Carreira e estilo de jogo
Revelado pelo Americano de Campos e destaque no Fluminense, Didi consolidou sua fama no Botafogo de Futebol e Regatas. Também teve passagem pelo Real Madrid, onde conviveu brevemente com Alfredo Di Stéfano. Em campo, era conhecido pela inteligência tática, passes precisos e pela invenção do chute de efeito “folha seca”, em que a bola caía abruptamente rumo ao gol.
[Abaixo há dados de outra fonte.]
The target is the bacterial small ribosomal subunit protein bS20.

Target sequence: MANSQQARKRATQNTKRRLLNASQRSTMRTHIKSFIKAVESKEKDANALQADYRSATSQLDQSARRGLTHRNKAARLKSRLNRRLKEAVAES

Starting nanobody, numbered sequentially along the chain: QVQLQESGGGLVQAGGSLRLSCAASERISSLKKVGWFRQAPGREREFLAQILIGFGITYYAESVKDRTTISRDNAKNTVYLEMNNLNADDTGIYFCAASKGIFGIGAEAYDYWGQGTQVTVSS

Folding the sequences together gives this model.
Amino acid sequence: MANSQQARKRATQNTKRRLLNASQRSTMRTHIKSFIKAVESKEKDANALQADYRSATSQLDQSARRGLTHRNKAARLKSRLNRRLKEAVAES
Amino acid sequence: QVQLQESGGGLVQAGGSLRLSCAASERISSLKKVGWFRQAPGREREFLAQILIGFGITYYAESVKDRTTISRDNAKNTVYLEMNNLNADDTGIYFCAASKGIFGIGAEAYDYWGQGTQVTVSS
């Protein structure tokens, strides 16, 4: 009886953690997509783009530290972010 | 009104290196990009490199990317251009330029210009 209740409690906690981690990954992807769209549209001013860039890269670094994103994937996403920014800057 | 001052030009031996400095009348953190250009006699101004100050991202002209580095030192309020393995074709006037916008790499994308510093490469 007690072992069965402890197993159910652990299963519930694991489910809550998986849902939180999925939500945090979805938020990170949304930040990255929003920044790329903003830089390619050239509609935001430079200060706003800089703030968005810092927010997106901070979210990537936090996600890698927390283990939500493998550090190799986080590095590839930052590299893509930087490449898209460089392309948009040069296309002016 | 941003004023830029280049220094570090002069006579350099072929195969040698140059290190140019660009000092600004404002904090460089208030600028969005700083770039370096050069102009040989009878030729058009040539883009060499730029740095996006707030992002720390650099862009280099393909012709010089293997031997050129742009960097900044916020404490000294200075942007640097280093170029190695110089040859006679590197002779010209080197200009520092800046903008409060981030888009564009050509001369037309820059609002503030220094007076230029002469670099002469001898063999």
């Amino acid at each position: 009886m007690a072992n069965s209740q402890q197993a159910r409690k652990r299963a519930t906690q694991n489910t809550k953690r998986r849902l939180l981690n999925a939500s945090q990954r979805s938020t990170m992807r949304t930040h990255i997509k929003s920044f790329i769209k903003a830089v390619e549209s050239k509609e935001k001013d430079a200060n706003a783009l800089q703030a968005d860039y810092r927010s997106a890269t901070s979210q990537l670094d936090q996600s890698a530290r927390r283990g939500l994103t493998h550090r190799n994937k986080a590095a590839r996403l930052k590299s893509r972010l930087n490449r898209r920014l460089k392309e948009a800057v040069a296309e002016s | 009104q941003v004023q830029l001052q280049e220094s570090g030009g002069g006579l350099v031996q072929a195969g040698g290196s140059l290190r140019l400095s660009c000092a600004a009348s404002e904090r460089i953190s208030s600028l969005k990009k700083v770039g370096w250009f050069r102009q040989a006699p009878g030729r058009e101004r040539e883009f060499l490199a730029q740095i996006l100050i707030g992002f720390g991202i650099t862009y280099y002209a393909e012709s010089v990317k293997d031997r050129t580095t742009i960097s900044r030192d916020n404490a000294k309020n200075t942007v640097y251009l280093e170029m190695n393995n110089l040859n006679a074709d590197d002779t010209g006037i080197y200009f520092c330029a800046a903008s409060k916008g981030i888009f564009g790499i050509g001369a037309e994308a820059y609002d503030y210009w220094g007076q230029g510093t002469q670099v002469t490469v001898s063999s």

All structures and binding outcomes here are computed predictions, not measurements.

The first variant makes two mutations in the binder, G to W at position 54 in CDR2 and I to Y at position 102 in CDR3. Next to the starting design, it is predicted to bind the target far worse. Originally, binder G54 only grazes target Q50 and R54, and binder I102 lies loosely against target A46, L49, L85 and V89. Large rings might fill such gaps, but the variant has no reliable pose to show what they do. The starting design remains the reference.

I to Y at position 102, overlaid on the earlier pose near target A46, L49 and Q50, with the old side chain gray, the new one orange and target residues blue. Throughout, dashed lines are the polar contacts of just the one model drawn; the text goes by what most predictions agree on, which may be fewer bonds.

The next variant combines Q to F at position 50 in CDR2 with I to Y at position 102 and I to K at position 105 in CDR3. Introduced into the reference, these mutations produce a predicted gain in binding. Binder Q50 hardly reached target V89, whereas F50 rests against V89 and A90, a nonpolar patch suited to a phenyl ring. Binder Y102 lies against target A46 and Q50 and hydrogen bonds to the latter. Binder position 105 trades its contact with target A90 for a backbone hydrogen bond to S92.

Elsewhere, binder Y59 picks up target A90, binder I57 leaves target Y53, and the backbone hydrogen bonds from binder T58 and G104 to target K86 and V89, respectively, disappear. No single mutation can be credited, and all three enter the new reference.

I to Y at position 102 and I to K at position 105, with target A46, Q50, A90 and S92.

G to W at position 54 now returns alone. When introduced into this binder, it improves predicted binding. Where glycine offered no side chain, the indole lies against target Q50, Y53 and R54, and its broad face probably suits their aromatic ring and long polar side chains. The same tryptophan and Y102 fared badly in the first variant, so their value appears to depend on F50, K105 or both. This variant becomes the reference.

Recebeu o prêmio de Melhor Jogador da Copa do Mundo de 1958, sendo apelidado de “Príncipe Etíope” por sua elegância e postura.
Conquistas e legado
Com a Seleção Brasileira, Didi disputou três Copas do Mundo (1954, 1958, 1962), marcando época como maestro de um meio-campo que também contava com Garrincha, Nilton Santos e Pelé. No cenário de clubes, venceu campeonatos estaduais e internacionais pelo Fluminense e Botafogo, além da Copa Rio de 1952. Foi incluído no Hall da Fama do Futebol Brasileiro e no FIFA Hall of Champions (2000).
Carreira como técnico
Após encerrar a carreira de jogador, Didi tornou-se treinador, comandando a seleção do Peru na Copa do Mundo de 1970 e clubes como Fenerbahçe S.K., Fluminense, Cruzeiro e Botafogo. Com o Fenerbahçe, conquistou dois campeonatos turcos consecutivos (1973 e 1974), tornando-se um dos técnicos estrangeiros mais vitoriosos do país.
Legado cultural
Didi permanece como ícone do futebol-arte brasileiro e referência técnica para gerações posteriores. Seu estilo refinado ajudou a moldar a identidade do jogo brasileiro e influenciou grandes meias e cobradores de falta em todo o mundo.